Через минуту он уже мчался на серой кобыле в поле.
2
С виду в доме Рустамовых ничего не изменилось. Как и прежде, все сияло чистотою, к обеду семья собиралась в столовой, по вечерам долго и мирно пили чай у пыхтящего самовара, а потом расходились по своим комнатам, вежливо пожелав друг другу спокойной ночи. А на самом деле злая печаль поселилась в семье, все чувствовали себя подавленными, даже Першан присмирела, и не слышно было ее веселых песенок. На улице стояла жаркая погода, а в комнатах как будто гулял сквозняк, и все зябли, ежились, жаловались на головные боли, а Майю трепала лихорадка.

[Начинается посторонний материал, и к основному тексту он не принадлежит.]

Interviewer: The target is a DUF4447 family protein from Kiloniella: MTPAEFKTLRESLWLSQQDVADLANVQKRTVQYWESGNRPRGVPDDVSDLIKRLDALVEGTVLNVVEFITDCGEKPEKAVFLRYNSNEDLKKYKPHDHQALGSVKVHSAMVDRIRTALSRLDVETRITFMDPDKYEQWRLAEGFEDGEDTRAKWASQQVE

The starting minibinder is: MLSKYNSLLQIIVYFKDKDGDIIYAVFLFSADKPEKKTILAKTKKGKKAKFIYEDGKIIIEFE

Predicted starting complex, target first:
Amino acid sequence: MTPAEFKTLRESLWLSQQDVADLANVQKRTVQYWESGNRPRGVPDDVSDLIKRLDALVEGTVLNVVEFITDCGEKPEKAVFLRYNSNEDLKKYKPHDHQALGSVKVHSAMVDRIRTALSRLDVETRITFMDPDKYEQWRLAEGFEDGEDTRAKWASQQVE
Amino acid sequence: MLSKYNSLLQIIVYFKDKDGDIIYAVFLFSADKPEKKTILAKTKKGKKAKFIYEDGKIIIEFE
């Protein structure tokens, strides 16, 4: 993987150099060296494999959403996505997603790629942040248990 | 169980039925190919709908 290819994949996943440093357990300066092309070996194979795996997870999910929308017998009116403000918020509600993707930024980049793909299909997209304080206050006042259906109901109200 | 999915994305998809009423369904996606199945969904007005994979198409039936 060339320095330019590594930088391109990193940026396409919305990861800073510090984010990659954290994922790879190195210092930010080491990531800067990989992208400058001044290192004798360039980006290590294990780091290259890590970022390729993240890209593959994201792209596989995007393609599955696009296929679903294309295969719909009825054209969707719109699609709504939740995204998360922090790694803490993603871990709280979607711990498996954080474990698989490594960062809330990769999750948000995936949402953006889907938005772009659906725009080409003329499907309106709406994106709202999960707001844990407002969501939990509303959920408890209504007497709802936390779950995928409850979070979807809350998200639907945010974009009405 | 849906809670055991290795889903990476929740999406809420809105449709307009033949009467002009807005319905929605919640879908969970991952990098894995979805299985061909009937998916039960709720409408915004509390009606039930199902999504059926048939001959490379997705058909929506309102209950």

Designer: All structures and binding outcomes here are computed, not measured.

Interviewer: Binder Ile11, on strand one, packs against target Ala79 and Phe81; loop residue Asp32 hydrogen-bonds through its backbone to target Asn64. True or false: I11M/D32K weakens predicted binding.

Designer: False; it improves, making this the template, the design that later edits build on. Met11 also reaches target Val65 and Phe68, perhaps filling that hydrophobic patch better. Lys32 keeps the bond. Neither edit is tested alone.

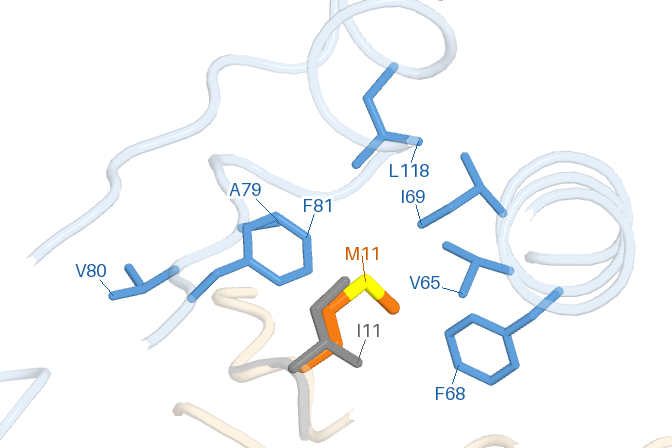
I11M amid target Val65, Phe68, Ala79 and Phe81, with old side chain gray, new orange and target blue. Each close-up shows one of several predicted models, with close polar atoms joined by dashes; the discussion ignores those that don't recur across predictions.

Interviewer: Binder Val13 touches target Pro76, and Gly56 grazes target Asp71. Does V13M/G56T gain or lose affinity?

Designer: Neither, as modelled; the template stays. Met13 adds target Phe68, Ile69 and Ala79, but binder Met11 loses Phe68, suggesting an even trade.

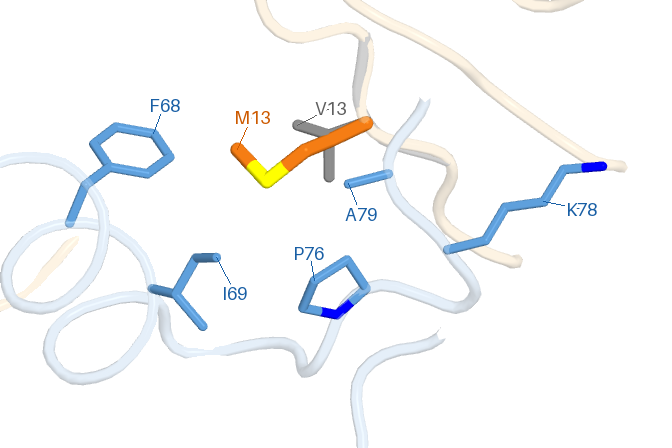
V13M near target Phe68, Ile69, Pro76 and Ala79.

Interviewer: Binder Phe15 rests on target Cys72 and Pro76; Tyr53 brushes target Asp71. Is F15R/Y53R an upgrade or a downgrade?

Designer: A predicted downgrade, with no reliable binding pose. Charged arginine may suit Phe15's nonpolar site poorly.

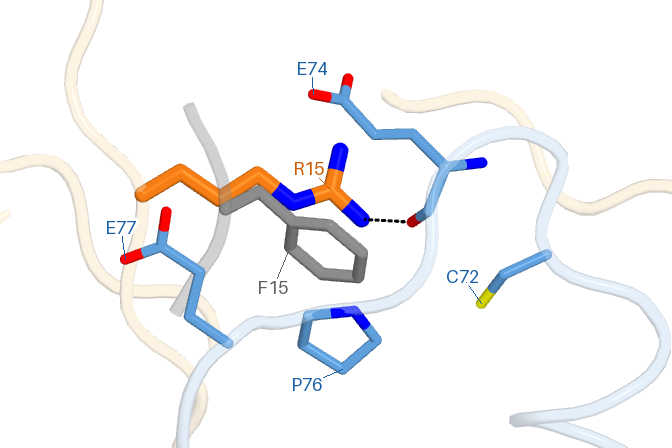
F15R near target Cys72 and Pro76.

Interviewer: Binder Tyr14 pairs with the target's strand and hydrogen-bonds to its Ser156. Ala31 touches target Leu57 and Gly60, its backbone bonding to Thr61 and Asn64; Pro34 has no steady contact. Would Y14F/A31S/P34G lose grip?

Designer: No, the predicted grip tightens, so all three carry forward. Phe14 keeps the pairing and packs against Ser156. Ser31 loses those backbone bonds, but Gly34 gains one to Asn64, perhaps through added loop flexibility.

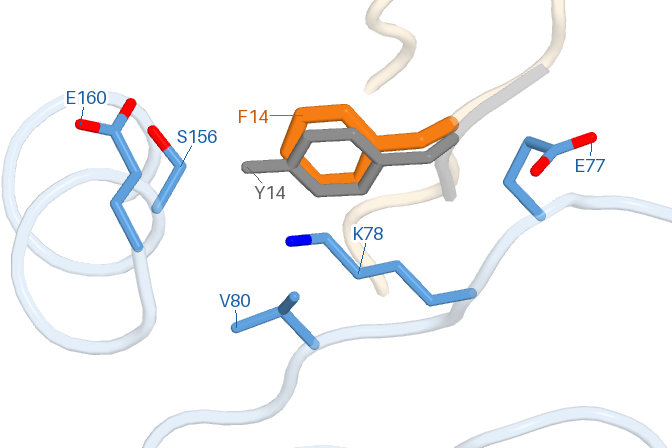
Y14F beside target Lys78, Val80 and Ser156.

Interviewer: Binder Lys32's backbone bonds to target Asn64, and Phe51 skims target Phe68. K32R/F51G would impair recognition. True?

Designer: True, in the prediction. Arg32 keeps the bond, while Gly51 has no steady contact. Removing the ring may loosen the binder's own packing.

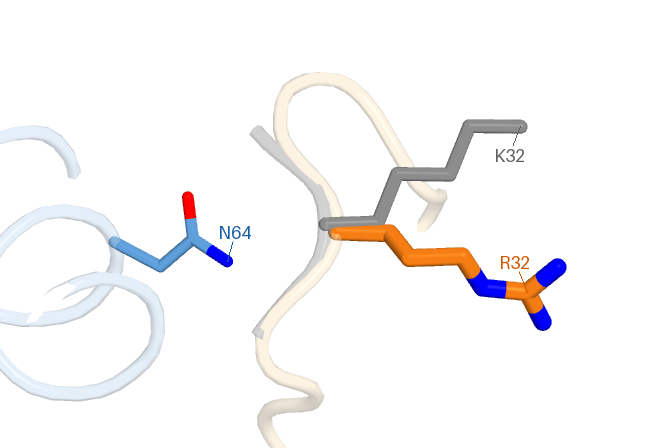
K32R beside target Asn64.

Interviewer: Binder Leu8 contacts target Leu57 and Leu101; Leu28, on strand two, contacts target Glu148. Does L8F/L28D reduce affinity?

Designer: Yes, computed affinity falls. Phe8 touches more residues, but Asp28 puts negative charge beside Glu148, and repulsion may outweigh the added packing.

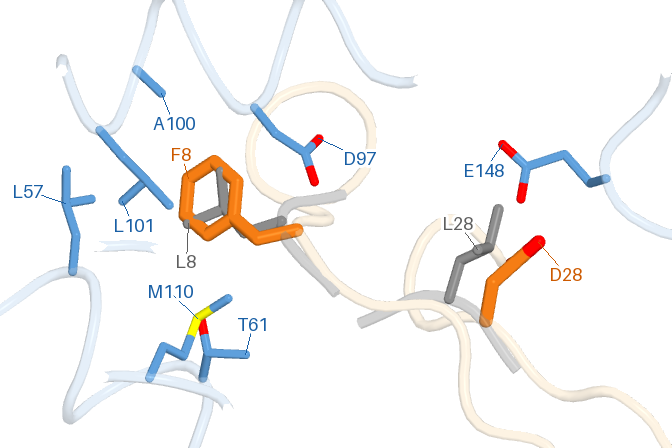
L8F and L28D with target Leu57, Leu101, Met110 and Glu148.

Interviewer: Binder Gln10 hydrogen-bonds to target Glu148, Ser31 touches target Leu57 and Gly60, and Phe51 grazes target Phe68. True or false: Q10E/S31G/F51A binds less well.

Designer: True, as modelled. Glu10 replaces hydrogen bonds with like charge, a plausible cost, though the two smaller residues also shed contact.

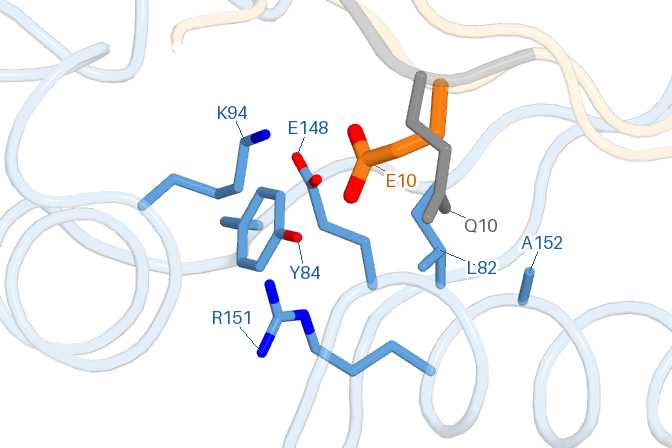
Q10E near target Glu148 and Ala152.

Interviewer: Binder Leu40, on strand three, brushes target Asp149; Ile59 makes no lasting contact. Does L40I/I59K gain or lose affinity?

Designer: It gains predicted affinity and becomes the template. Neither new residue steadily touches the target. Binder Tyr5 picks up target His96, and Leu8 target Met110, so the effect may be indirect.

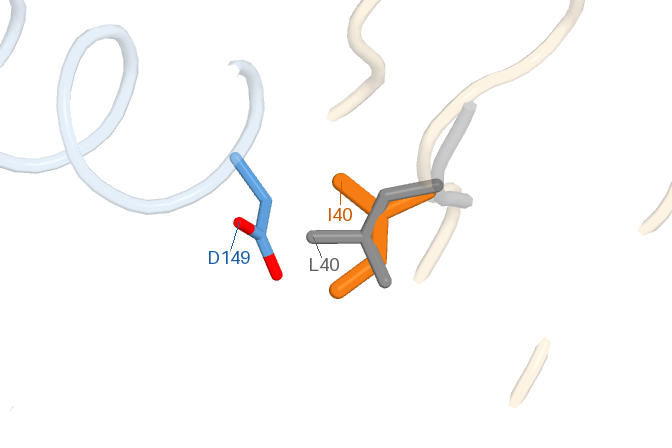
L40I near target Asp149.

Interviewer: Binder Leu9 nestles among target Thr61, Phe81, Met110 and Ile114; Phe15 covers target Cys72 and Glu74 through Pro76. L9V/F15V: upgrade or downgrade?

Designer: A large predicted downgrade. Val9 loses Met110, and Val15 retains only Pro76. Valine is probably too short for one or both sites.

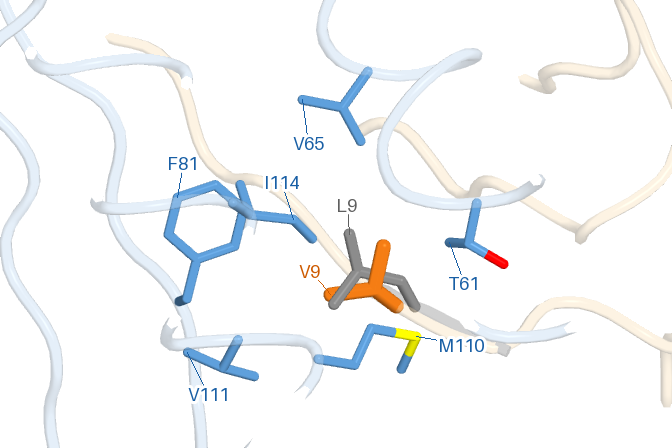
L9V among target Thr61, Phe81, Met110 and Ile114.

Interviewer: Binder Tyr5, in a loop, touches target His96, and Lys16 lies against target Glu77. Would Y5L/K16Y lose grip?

После долгих размышлений, после многих бессонных ночей она поняла, что крутой нрав отца не мог повлиять на Гараша, что мать и сестра изо всех сил старались наладить его отношения с Майей, что во всем виновата какая-то неизвестная ей женщина, которой увлекся муж. Майя заметила, что при встречах держался он растерянно, будто его мучили угрызения совести, боялся посмотреть в глаза жене и матери, старался при каждом удобном случае уйти из дома.
Весною под живительными лучами южного солнца распускаются пышные, радужно прекрасные розы, чтоб напоить воздух сладостным благоуханием. Вот так же расцветают женщины, для которых пришла весна любви, которые чувствуют себя любимыми, желанными, преисполненными счастьем. Они с каждым весенним днем становятся прекраснее, краше, пышнее...
А трудно ли сбить лепестки расцветшей розы? На это и много времени-то не потребуется. Дунул суровый, порывистый северный ветер, миг – и облетели пестрые, словно крылатые стрекозы, лепестки, погибла дивная красота.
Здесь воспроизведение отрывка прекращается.